**WHAT THE TASK ASKS:**
Quote every line below exactly and skip any picture.

Start of RECORDS FOR PROCESSING

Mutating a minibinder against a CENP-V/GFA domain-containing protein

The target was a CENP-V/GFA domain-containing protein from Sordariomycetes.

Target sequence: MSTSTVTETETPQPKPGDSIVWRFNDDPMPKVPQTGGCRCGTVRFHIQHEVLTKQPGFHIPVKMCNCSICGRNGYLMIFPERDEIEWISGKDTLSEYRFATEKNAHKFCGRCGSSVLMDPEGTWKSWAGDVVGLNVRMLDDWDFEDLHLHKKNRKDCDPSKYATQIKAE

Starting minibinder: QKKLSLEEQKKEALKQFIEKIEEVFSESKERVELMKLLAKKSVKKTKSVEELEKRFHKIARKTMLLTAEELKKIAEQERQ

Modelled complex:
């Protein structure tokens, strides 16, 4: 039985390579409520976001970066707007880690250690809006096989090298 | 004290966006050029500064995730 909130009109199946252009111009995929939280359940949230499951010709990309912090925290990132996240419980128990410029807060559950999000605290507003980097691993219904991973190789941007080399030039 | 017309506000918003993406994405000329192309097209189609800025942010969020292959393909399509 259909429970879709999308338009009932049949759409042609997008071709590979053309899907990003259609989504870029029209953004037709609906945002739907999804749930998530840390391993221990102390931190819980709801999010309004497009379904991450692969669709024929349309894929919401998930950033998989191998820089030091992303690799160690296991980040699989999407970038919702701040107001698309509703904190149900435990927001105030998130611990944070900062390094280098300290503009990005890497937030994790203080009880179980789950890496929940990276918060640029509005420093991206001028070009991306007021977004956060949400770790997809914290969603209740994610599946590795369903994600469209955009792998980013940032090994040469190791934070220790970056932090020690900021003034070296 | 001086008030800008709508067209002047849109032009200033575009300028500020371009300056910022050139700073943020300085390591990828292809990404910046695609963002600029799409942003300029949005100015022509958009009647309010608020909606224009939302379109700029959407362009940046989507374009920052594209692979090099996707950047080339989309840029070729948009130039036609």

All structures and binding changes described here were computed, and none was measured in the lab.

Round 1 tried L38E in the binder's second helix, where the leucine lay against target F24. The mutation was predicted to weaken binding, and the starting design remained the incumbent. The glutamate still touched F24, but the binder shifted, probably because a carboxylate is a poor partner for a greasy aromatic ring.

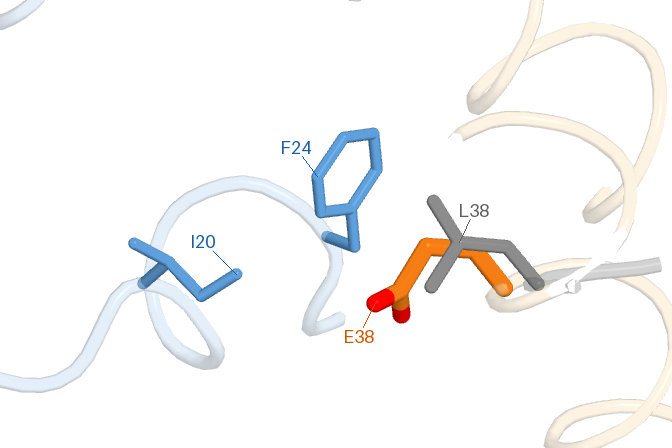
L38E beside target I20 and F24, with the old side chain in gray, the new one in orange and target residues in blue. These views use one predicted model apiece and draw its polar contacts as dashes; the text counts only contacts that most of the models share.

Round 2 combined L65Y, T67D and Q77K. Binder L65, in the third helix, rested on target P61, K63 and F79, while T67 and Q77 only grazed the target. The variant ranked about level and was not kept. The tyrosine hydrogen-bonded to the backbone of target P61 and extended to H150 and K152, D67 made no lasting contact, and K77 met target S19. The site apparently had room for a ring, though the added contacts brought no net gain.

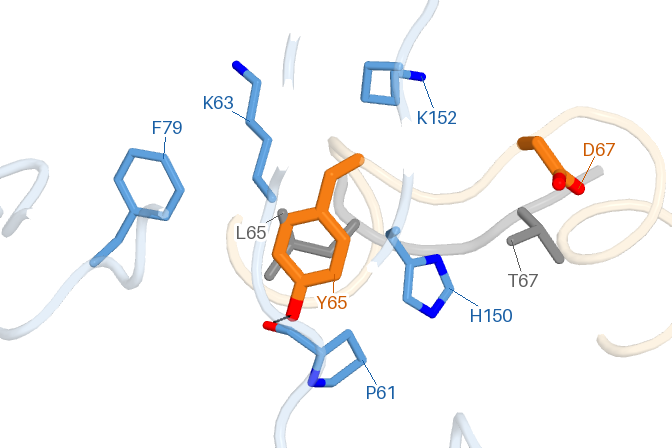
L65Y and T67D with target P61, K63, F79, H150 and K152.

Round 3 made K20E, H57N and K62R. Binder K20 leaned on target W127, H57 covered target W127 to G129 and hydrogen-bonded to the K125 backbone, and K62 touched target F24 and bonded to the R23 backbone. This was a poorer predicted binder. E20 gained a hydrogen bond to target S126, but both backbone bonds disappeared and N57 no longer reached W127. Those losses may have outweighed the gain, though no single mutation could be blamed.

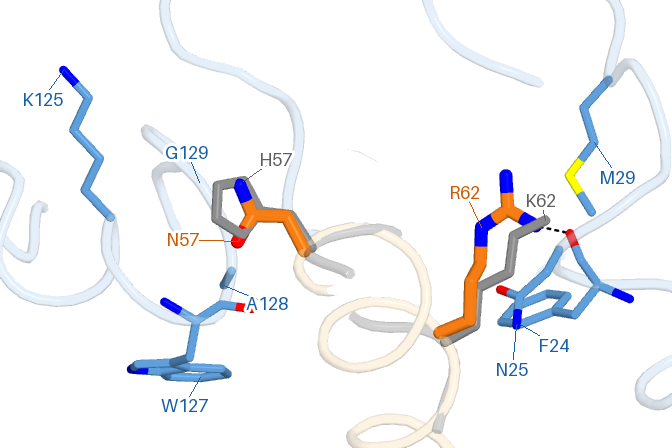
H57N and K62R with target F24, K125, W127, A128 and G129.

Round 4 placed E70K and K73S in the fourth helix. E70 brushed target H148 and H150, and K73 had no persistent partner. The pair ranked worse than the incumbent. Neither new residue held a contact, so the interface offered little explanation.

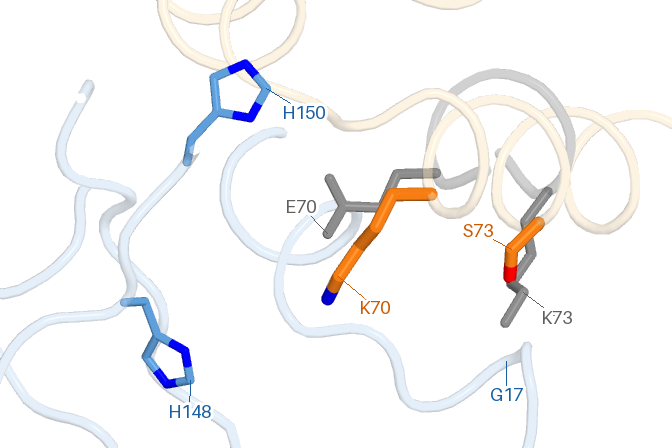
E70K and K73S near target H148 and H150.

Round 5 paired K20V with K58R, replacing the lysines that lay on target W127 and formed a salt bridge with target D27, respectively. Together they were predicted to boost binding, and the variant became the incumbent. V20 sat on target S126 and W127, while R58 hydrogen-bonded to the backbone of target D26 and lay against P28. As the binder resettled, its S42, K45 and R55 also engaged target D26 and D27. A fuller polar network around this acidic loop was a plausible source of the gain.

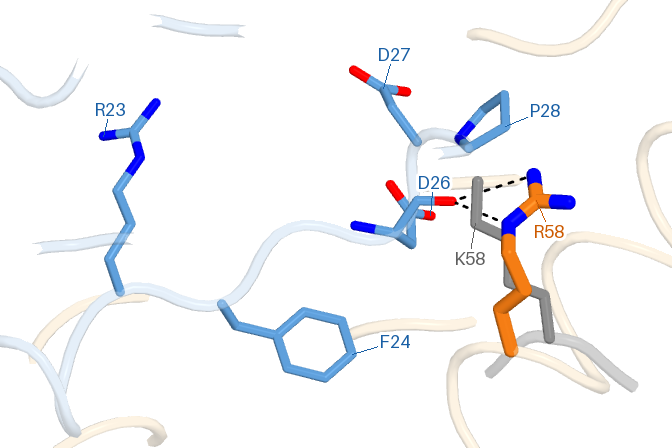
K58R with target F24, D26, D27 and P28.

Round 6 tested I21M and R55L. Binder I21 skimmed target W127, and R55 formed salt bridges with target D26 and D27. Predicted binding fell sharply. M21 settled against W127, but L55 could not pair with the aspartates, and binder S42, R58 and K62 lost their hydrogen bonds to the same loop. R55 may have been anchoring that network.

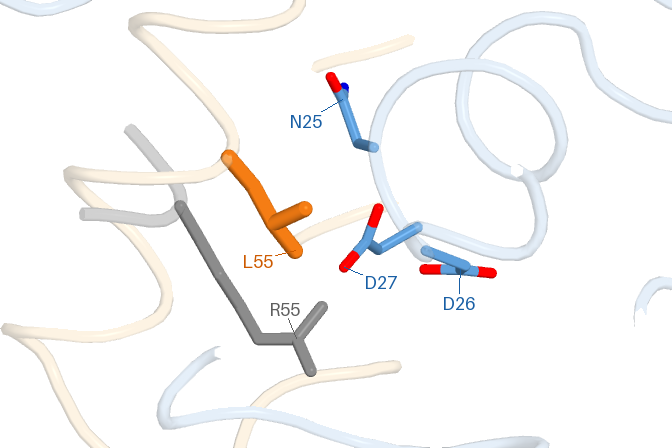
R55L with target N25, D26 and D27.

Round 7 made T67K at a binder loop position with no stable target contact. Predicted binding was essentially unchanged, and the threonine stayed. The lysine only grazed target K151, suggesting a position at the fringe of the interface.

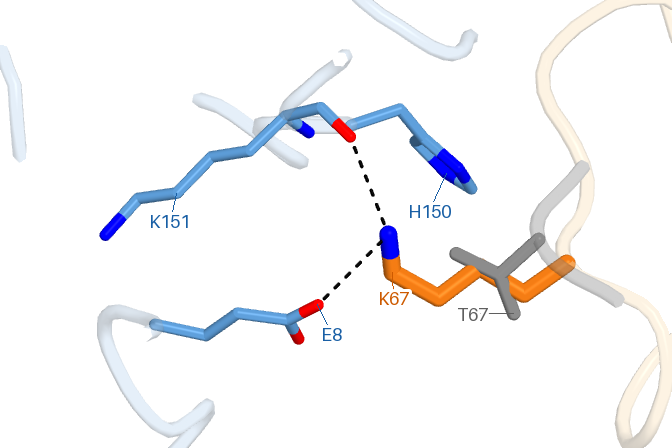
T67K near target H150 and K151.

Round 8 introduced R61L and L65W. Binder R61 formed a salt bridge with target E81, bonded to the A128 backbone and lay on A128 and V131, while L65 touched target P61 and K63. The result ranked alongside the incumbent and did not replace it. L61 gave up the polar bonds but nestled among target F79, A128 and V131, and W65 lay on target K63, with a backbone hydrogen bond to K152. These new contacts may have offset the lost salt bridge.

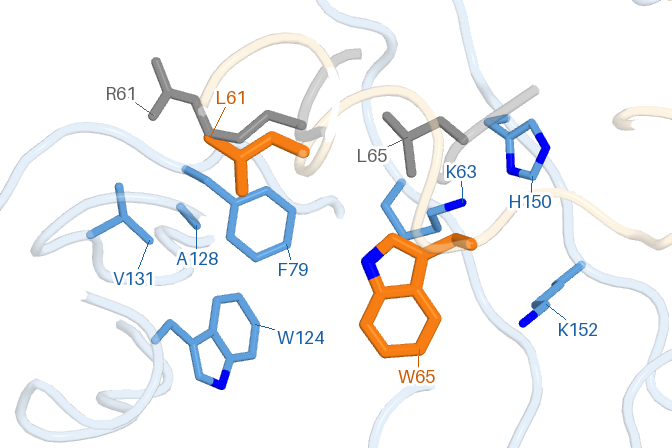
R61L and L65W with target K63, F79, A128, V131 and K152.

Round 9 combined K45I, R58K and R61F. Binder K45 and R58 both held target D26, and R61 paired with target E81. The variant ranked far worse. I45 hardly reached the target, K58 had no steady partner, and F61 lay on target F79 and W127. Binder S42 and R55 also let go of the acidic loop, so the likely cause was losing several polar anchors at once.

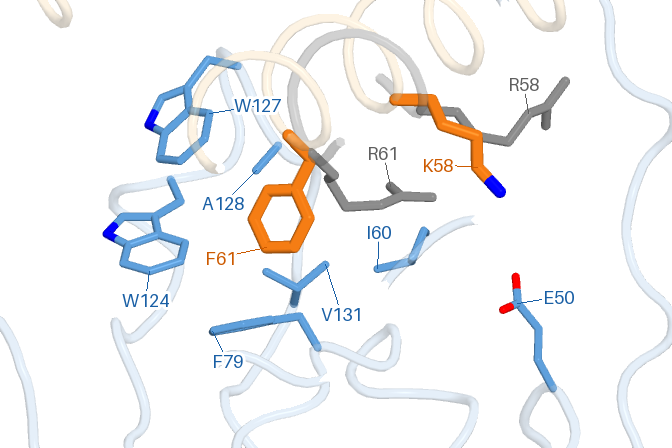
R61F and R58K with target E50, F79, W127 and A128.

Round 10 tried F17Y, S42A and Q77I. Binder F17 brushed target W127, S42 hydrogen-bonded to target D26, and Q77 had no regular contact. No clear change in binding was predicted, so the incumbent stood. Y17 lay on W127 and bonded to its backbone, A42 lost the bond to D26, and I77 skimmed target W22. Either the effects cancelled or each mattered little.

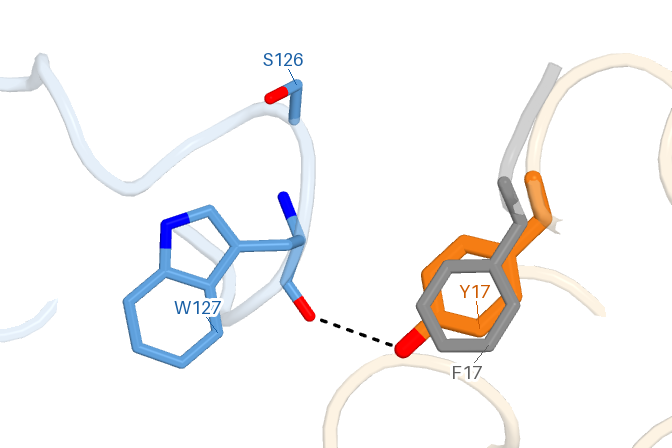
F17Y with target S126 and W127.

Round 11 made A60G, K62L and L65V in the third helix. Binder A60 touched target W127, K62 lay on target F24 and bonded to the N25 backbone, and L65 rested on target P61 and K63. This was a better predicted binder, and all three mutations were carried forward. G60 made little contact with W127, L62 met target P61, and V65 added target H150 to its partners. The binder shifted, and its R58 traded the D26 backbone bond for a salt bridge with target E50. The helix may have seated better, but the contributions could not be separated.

End of RECORDS FOR PROCESSING

**EXERCISE OUTPUT:**
Mutating a minibinder against a CENP-V/GFA domain-containing protein

The target was a CENP-V/GFA domain-containing protein from Sordariomycetes.

Target sequence: MSTSTVTETETPQPKPGDSIVWRFNDDPMPKVPQTGGCRCGTVRFHIQHEVLTKQPGFHIPVKMCNCSICGRNGYLMIFPERDEIEWISGKDTLSEYRFATEKNAHKFCGRCGSSVLMDPEGTWKSWAGDVVGLNVRMLDDWDFEDLHLHKKNRKDCDPSKYATQIKAE

Starting minibinder: QKKLSLEEQKKEALKQFIEKIEEVFSESKERVELMKLLAKKSVKKTKSVEELEKRFHKIARKTMLLTAEELKKIAEQERQ

Modelled complex:
């Protein structure tokens, strides 16, 4: 039985390579409520976001970066707007880690250690809006096989090298 | 004290966006050029500064995730 909130009109199946252009111009995929939280359940949230499951010709990309912090925290990132996240419980128990410029807060559950999000605290507003980097691993219904991973190789941007080399030039 | 017309506000918003993406994405000329192309097209189609800025942010969020292959393909399509 259909429970879709999308338009009932049949759409042609997008071709590979053309899907990003259609989504870029029209953004037709609906945002739907999804749930998530840390391993221990102390931190819980709801999010309004497009379904991450692969669709024929349309894929919401998930950033998989191998820089030091992303690799160690296991980040699989999407970038919702701040107001698309509703904190149900435990927001105030998130611990944070900062390094280098300290503009990005890497937030994790203080009880179980789950890496929940990276918060640029509005420093991206001028070009991306007021977004956060949400770790997809914290969603209740994610599946590795369903994600469209955009792998980013940032090994040469190791934070220790970056932090020690900021003034070296 | 001086008030800008709508067209002047849109032009200033575009300028500020371009300056910022050139700073943020300085390591990828292809990404910046695609963002600029799409942003300029949005100015022509958009009647309010608020909606224009939302379109700029959407362009940046989507374009920052594209692979090099996707950047080339989309840029070729948009130039036609």

All structures and binding changes described here were computed, and none was measured in the lab.

Round 1 tried L38E in the binder's second helix, where the leucine lay against target F24. The mutation was predicted to weaken binding, and the starting design remained the incumbent. The glutamate still touched F24, but the binder shifted, probably because a carboxylate is a poor partner for a greasy aromatic ring.

L38E beside target I20 and F24, with the old side chain in gray, the new one in orange and target residues in blue. These views use one predicted model apiece and draw its polar contacts as dashes; the text counts only contacts that most of the models share.

Round 2 combined L65Y, T67D and Q77K. Binder L65, in the third helix, rested on target P61, K63 and F79, while T67 and Q77 only grazed the target. The variant ranked about level and was not kept. The tyrosine hydrogen-bonded to the backbone of target P61 and extended to H150 and K152, D67 made no lasting contact, and K77 met target S19. The site apparently had room for a ring, though the added contacts brought no net gain.

L65Y and T67D with target P61, K63, F79, H150 and K152.

Round 3 made K20E, H57N and K62R. Binder K20 leaned on target W127, H57 covered target W127 to G129 and hydrogen-bonded to the K125 backbone, and K62 touched target F24 and bonded to the R23 backbone. This was a poorer predicted binder. E20 gained a hydrogen bond to target S126, but both backbone bonds disappeared and N57 no longer reached W127. Those losses may have outweighed the gain, though no single mutation could be blamed.

H57N and K62R with target F24, K125, W127, A128 and G129.

Round 4 placed E70K and K73S in the fourth helix. E70 brushed target H148 and H150, and K73 had no persistent partner. The pair ranked worse than the incumbent. Neither new residue held a contact, so the interface offered little explanation.

E70K and K73S near target H148 and H150.

Round 5 paired K20V with K58R, replacing the lysines that lay on target W127 and formed a salt bridge with target D27, respectively. Together they were predicted to boost binding, and the variant became the incumbent. V20 sat on target S126 and W127, while R58 hydrogen-bonded to the backbone of target D26 and lay against P28. As the binder resettled, its S42, K45 and R55 also engaged target D26 and D27. A fuller polar network around this acidic loop was a plausible source of the gain.

K58R with target F24, D26, D27 and P28.

Round 6 tested I21M and R55L. Binder I21 skimmed target W127, and R55 formed salt bridges with target D26 and D27. Predicted binding fell sharply. M21 settled against W127, but L55 could not pair with the aspartates, and binder S42, R58 and K62 lost their hydrogen bonds to the same loop. R55 may have been anchoring that network.

R55L with target N25, D26 and D27.

Round 7 made T67K at a binder loop position with no stable target contact. Predicted binding was essentially unchanged, and the threonine stayed. The lysine only grazed target K151, suggesting a position at the fringe of the interface.

T67K near target H150 and K151.

Round 8 introduced R61L and L65W. Binder R61 formed a salt bridge with target E81, bonded to the A128 backbone and lay on A128 and V131, while L65 touched target P61 and K63. The result ranked alongside the incumbent and did not replace it. L61 gave up the polar bonds but nestled among target F79, A128 and V131, and W65 lay on target K63, with a backbone hydrogen bond to K152. These new contacts may have offset the lost salt bridge.

R61L and L65W with target K63, F79, A128, V131 and K152.

Round 9 combined K45I, R58K and R61F. Binder K45 and R58 both held target D26, and R61 paired with target E81. The variant ranked far worse. I45 hardly reached the target, K58 had no steady partner, and F61 lay on target F79 and W127. Binder S42 and R55 also let go of the acidic loop, so the likely cause was losing several polar anchors at once.

R61F and R58K with target E50, F79, W127 and A128.

Round 10 tried F17Y, S42A and Q77I. Binder F17 brushed target W127, S42 hydrogen-bonded to target D26, and Q77 had no regular contact. No clear change in binding was predicted, so the incumbent stood. Y17 lay on W127 and bonded to its backbone, A42 lost the bond to D26, and I77 skimmed target W22. Either the effects cancelled or each mattered little.

F17Y with target S126 and W127.

Round 11 made A60G, K62L and L65V in the third helix. Binder A60 touched target W127, K62 lay on target F24 and bonded to the N25 backbone, and L65 rested on target P61 and K63. This was a better predicted binder, and all three mutations were carried forward. G60 made little contact with W127, L62 met target P61, and V65 added target H150 to its partners. The binder shifted, and its R58 traded the D26 backbone bond for a salt bridge with target E50. The helix may have seated better, but the contributions could not be separated.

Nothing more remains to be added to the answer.